I have had multiple problems with the permissions before. By mixing ubuntu's drwxrwxrwx permission system and Zentyal's ACLs, I managed to get all administrators access to the users files by creating a symlink to the home folder that only admins have permission to. I used the Zentyal File Sharing (Samba) to add this to Samba, and it worked for a while. (/userfiles is symlink to /home that only admins can access. I do this because Samba will mess up if I create a share with /home since that is what the users are using when they get their Server Drive, duplicate samba entries I guess).
Each user's home folder is owned by them as the user but owned by Administrators as the group. Perms are set to 770 for all of them, including any sub-folders, the typical user's folder will look as follows:
drwsrws--- 4 john.smith Administrators 4096 Aug 15 16:02 john.smith/
The users can access all their files, and the admins can access their files as well. The problem comes when the users create their own personal folders. In /etc/skel, the users start with a Documents and a Pictures folder. Anything in here (not including subfolders) is readable by any admin. If a user creates a personal folder anywhere (ie /home/john.smith/Computer Class), admins can't read it.

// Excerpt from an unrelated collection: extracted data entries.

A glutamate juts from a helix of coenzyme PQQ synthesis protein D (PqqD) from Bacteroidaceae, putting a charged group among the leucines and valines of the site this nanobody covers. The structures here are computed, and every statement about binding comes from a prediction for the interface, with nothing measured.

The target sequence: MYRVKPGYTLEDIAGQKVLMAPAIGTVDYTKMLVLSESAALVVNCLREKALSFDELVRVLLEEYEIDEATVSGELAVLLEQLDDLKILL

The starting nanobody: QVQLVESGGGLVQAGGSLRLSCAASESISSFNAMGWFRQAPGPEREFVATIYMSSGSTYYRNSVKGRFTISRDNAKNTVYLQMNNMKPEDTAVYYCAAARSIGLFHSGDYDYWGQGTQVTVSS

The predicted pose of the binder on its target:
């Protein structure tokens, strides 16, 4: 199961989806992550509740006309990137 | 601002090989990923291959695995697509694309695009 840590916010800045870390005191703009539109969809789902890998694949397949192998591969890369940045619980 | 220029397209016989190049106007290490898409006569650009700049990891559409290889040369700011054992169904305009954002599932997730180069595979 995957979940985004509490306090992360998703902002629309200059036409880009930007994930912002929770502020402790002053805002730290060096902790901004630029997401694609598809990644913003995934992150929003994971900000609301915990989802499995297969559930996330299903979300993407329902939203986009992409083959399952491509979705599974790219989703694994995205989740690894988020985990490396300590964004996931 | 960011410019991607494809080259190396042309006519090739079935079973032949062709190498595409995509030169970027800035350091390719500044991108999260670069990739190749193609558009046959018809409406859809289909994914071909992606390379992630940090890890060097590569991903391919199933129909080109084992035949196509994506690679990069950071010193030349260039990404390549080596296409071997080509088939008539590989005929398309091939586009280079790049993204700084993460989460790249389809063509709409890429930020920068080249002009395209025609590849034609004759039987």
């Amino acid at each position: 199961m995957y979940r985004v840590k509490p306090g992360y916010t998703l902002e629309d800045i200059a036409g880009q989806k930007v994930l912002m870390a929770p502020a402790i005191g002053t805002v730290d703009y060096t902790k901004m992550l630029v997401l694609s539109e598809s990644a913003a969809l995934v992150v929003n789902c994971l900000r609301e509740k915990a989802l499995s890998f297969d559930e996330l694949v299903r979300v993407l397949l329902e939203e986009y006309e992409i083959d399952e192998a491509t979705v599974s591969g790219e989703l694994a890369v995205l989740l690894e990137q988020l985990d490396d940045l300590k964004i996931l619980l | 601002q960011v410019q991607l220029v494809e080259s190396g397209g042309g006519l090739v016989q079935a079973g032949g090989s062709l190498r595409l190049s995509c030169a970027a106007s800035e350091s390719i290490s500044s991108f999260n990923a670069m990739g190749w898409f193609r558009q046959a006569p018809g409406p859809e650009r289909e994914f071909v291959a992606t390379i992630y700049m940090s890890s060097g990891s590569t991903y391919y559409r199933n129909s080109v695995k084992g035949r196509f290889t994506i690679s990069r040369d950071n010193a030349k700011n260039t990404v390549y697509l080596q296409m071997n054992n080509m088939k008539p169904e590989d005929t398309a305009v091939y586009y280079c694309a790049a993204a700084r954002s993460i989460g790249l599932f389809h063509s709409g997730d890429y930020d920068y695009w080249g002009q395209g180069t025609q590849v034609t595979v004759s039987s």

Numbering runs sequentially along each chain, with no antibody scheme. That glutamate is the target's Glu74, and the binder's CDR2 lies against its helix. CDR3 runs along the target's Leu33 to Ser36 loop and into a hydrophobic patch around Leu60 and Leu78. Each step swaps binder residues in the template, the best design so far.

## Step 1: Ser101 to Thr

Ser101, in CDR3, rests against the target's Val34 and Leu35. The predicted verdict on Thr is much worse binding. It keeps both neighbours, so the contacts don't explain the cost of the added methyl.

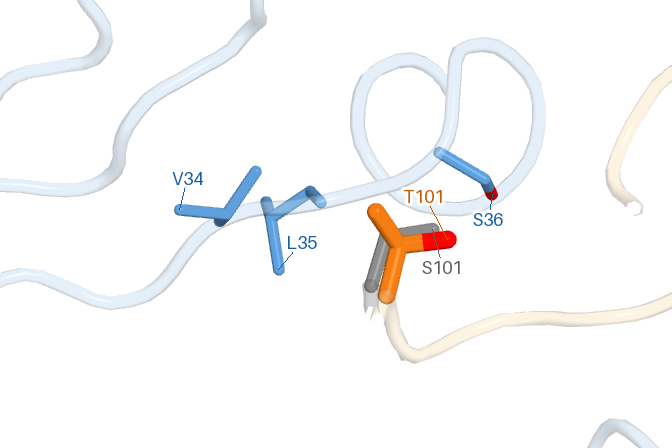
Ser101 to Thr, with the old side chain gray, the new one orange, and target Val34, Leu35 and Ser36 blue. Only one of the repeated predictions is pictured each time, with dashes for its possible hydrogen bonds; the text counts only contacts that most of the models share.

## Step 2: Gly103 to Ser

I have tried fixing the problem by doing:
for line in `ls -1`
do chown $line:Administrators $line -R
chmod 770 $line -R
done
This basically sets the permissions of all folders and files to that seen above. It still doesn't work. I've also tried doing:
setfacl -b john.smith
Still nothing. There is no difference between ACL and ubuntu's permission system results of the Documents or Pictures folder (readable) and the users' personally created folders (non-readable). What am I doing wrong here? Any suggestions to clean up this mess? How can I get these permission to how I need them to be?